I was on my high and mighty horse, with the full intention of NOT voting for Ric Keller. His campaign was moronic, his ads insulted the intelligence of the voters (though the ads that WEREN'T from his campaign, but were in favor of him anyway, were quite good) and I was going to pointedly not vote for him (as much as I like Charlie Stuart as a person, I wasn't going to vote for him either, because of his politics. I was going to write in Bill Hufford or John Stemberger because I both like them and admire their politics. With Keller, I think he's slime even if I do agree with his politics... say, is that libel? Or since I can back up the slime assertion, is that okay????).

So I make my way through the driving rain to cast my unvote for Keller and mostly reluctant votes for the other republicans (I don't like many of them, either, with the exception of Katherine Harris, whom I do like and will probably lose)...

... and Keller isn't on my ballot. I'm not in his district.

Righteousness belongs to the Lord; self-righteousness is doomed to fail.

Sigh.

Wednesday, November 01, 2006

We have a Japanese neighbor who, with quite a few of his countrymen, has a near obsession with Bonzai trees. The Bonzai is a small plant that the gardner carefully snips and binds to shape into a very personal expression. Bonzai clipping is a form of active meditation.

Many Americans have a similar obsession, though it tends to be informational rather than meditative. We carefully shape it with the same diligent care as the most meticulous Japanese gardner. It is uniquely us. Very personal, and highly revealing: it is our Favorites list.

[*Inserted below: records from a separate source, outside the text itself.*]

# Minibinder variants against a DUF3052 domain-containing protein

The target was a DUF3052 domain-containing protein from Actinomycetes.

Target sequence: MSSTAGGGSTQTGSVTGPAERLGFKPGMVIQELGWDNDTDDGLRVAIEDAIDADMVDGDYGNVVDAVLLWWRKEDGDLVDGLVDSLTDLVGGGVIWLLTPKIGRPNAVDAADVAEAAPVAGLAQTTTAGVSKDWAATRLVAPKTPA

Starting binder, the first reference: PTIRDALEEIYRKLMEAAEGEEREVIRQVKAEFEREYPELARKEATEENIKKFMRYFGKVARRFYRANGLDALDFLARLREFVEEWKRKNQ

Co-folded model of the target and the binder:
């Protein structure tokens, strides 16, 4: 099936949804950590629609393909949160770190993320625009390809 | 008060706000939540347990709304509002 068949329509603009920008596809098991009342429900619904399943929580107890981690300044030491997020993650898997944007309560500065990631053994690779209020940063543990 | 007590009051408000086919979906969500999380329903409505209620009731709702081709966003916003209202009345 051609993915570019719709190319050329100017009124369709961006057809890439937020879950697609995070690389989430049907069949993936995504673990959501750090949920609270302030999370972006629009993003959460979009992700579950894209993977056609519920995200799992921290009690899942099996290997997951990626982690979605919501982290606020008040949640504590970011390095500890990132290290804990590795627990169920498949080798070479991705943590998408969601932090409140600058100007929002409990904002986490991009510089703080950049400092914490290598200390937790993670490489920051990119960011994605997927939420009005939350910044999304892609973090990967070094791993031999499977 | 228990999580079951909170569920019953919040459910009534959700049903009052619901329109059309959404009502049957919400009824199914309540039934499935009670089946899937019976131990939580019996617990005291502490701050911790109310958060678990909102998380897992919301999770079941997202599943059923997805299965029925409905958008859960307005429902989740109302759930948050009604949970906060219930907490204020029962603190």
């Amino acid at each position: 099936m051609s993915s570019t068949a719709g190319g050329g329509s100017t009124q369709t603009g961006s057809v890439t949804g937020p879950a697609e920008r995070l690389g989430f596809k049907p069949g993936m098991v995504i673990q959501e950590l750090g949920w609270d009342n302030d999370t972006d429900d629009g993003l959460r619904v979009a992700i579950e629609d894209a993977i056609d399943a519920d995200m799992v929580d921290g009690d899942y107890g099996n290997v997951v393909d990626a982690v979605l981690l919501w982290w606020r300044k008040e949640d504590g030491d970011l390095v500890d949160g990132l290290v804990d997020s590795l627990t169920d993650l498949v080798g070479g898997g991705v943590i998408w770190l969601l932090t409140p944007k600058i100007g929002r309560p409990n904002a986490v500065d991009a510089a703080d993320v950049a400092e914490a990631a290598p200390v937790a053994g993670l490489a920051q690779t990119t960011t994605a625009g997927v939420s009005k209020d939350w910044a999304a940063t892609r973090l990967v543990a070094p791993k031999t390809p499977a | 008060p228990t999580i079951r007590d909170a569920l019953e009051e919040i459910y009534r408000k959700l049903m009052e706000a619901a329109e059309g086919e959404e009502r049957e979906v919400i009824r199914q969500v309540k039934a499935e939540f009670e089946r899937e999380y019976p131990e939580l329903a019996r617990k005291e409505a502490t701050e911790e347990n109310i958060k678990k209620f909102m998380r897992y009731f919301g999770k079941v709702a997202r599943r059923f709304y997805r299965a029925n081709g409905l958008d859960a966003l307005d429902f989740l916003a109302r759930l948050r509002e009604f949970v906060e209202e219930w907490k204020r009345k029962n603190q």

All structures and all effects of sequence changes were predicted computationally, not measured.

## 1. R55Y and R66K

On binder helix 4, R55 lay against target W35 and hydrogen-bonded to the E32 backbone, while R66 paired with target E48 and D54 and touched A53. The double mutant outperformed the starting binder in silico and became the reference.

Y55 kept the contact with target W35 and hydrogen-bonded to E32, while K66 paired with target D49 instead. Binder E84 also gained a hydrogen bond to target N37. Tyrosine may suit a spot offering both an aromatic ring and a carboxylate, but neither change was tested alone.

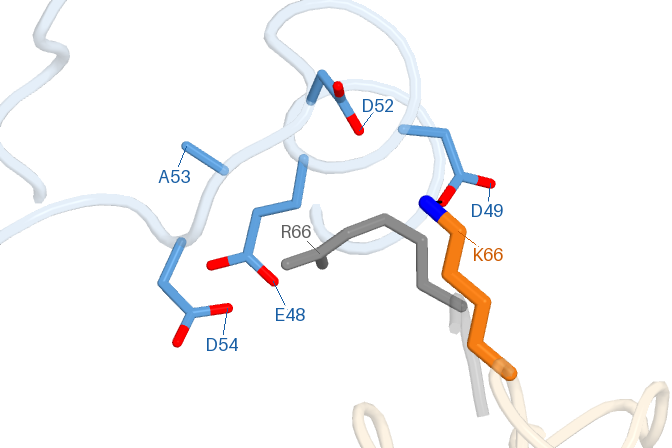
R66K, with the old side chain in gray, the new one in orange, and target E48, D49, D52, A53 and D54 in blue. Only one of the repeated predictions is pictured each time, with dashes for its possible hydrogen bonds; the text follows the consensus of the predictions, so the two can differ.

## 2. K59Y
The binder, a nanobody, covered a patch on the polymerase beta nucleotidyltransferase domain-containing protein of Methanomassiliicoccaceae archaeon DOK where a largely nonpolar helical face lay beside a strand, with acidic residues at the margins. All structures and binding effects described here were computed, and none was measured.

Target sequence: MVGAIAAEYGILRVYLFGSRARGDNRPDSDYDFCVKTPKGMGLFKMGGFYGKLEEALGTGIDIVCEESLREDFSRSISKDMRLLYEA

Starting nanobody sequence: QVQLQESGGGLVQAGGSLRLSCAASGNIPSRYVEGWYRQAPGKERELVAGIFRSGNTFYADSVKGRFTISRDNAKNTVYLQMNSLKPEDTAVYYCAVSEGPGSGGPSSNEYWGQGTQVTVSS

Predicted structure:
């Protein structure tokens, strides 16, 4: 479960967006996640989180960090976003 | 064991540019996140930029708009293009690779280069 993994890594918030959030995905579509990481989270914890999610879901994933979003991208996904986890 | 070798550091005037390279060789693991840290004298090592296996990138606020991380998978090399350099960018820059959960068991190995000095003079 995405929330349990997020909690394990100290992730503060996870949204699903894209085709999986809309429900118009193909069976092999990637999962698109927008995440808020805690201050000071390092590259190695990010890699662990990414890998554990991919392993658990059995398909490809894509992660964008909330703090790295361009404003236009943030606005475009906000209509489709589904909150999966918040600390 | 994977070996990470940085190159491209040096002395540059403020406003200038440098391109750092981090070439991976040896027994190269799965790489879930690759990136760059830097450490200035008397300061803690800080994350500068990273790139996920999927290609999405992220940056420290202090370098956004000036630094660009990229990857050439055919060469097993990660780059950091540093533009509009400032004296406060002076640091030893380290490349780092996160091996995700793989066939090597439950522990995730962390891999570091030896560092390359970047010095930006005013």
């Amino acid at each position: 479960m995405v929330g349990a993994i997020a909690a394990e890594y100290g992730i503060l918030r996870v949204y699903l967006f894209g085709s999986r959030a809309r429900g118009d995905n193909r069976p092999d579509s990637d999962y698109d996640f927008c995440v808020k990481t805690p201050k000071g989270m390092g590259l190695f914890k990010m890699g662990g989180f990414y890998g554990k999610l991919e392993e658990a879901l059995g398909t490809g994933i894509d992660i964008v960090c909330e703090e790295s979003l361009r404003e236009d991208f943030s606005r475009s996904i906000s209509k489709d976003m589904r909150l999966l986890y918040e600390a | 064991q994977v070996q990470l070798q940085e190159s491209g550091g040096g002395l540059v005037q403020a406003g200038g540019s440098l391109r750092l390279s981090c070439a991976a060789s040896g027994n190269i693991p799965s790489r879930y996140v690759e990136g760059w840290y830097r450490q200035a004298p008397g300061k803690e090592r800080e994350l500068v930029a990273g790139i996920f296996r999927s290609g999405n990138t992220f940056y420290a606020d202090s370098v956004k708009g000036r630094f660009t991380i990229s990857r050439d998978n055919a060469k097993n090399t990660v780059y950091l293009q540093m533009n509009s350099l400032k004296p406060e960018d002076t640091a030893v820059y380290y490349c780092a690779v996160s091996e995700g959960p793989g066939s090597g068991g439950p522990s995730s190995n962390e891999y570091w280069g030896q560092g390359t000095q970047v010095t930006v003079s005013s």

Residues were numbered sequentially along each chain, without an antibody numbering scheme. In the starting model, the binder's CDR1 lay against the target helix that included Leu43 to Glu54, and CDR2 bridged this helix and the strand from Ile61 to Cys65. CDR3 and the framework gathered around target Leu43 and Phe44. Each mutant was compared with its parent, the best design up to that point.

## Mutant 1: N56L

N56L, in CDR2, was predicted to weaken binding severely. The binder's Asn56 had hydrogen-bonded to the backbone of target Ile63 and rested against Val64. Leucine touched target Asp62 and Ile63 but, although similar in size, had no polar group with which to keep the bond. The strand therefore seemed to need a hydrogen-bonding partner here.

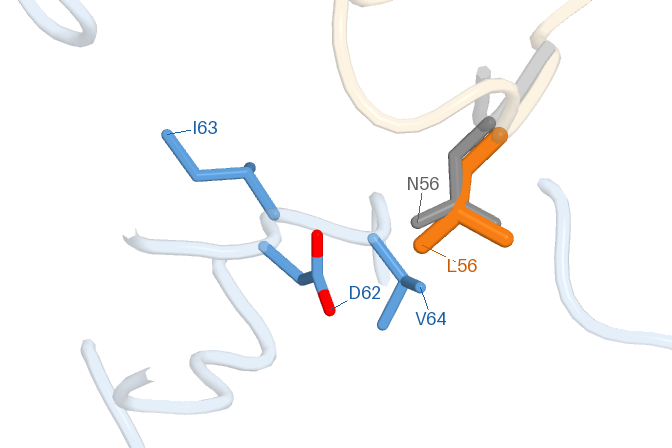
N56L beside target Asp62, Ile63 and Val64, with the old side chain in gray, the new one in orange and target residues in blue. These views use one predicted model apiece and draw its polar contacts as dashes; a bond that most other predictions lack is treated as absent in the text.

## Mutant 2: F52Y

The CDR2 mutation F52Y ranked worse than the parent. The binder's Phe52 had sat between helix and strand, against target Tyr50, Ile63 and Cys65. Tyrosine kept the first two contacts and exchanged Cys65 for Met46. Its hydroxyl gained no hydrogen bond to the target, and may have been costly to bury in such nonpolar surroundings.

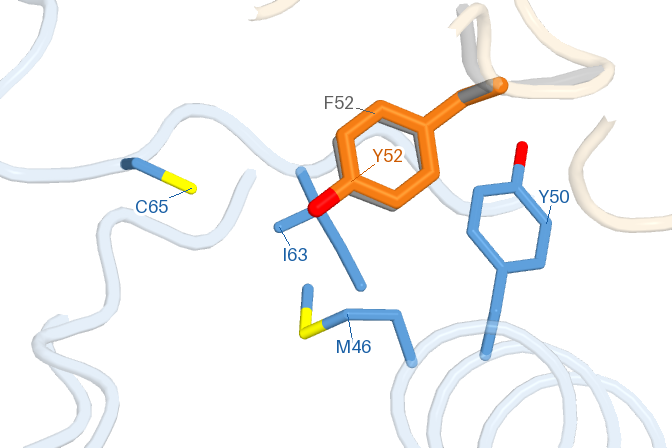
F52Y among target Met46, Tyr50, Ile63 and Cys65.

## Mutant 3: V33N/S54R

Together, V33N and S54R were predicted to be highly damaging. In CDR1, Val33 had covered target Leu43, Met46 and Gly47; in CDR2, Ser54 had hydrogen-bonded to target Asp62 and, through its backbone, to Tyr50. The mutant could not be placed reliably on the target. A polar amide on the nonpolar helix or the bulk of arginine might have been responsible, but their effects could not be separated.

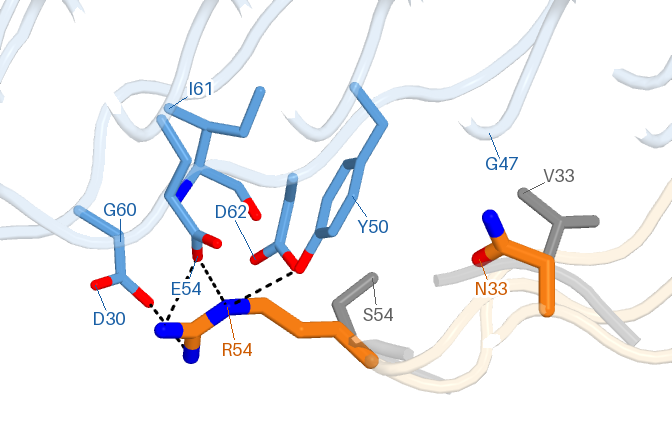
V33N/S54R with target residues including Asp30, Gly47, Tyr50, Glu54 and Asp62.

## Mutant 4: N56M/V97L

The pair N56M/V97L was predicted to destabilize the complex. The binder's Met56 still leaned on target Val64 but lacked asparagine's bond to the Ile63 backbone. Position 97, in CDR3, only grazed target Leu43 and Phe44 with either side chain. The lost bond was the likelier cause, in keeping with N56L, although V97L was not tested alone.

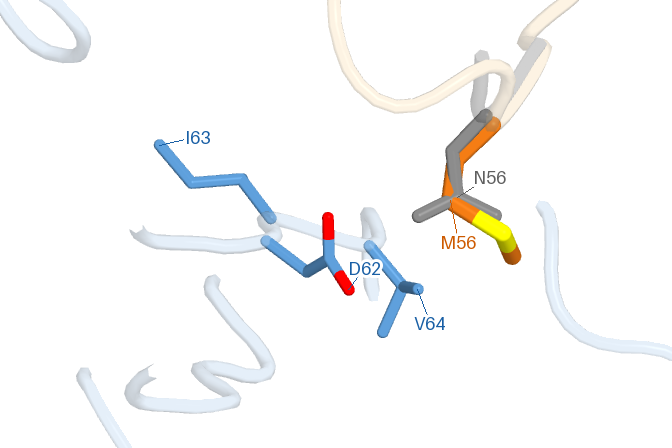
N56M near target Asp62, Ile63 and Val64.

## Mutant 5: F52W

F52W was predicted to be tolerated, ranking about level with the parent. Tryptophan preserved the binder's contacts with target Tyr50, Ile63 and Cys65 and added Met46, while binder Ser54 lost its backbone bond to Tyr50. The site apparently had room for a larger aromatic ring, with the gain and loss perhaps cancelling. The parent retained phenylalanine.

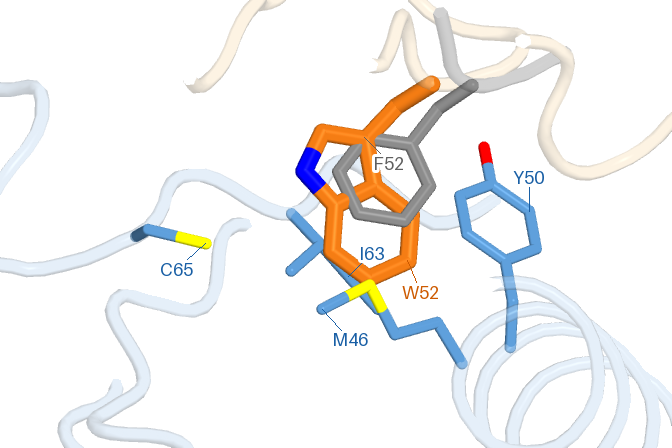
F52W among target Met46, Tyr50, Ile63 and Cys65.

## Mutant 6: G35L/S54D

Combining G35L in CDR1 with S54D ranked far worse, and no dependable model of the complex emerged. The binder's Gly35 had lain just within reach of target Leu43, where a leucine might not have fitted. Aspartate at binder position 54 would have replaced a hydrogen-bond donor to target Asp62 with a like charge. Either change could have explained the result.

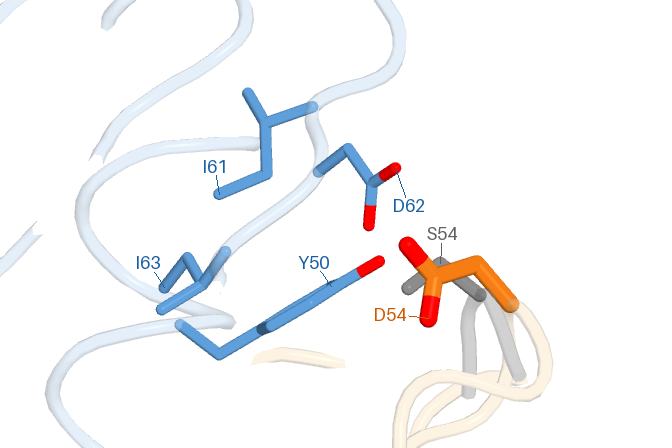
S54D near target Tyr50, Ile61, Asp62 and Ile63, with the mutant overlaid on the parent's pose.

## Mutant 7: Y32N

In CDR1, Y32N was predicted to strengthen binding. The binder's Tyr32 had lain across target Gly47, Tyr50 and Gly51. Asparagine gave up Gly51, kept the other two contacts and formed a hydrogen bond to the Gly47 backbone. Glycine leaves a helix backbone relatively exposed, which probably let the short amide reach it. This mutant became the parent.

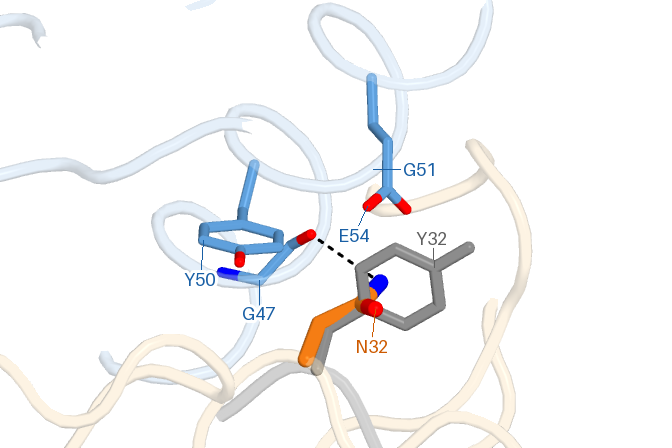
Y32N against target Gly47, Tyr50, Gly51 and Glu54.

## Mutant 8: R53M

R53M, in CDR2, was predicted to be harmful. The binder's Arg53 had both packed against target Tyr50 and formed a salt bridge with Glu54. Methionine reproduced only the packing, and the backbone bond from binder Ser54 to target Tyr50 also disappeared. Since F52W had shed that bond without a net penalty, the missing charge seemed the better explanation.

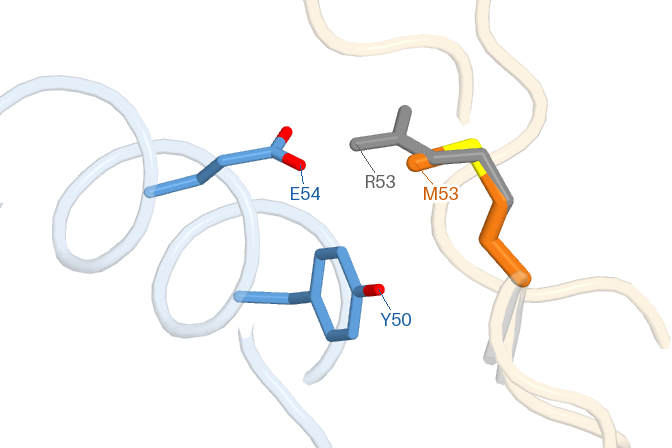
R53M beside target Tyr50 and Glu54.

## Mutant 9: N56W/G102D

Think about it. Just by clicking the icon, I can read all about you. Mine, for example, has several writing sites and blogs, church sites and blogs, business sites, a few comic strips, some educational addresses and the library. Sums me up pretty well.

A good friend and former co-worker had a list that spanned a dozen columns. It was almost beyond the use of a Favorites list and into a Internet Listing. Which described him well... or wells :)

What does your Favorites say about you?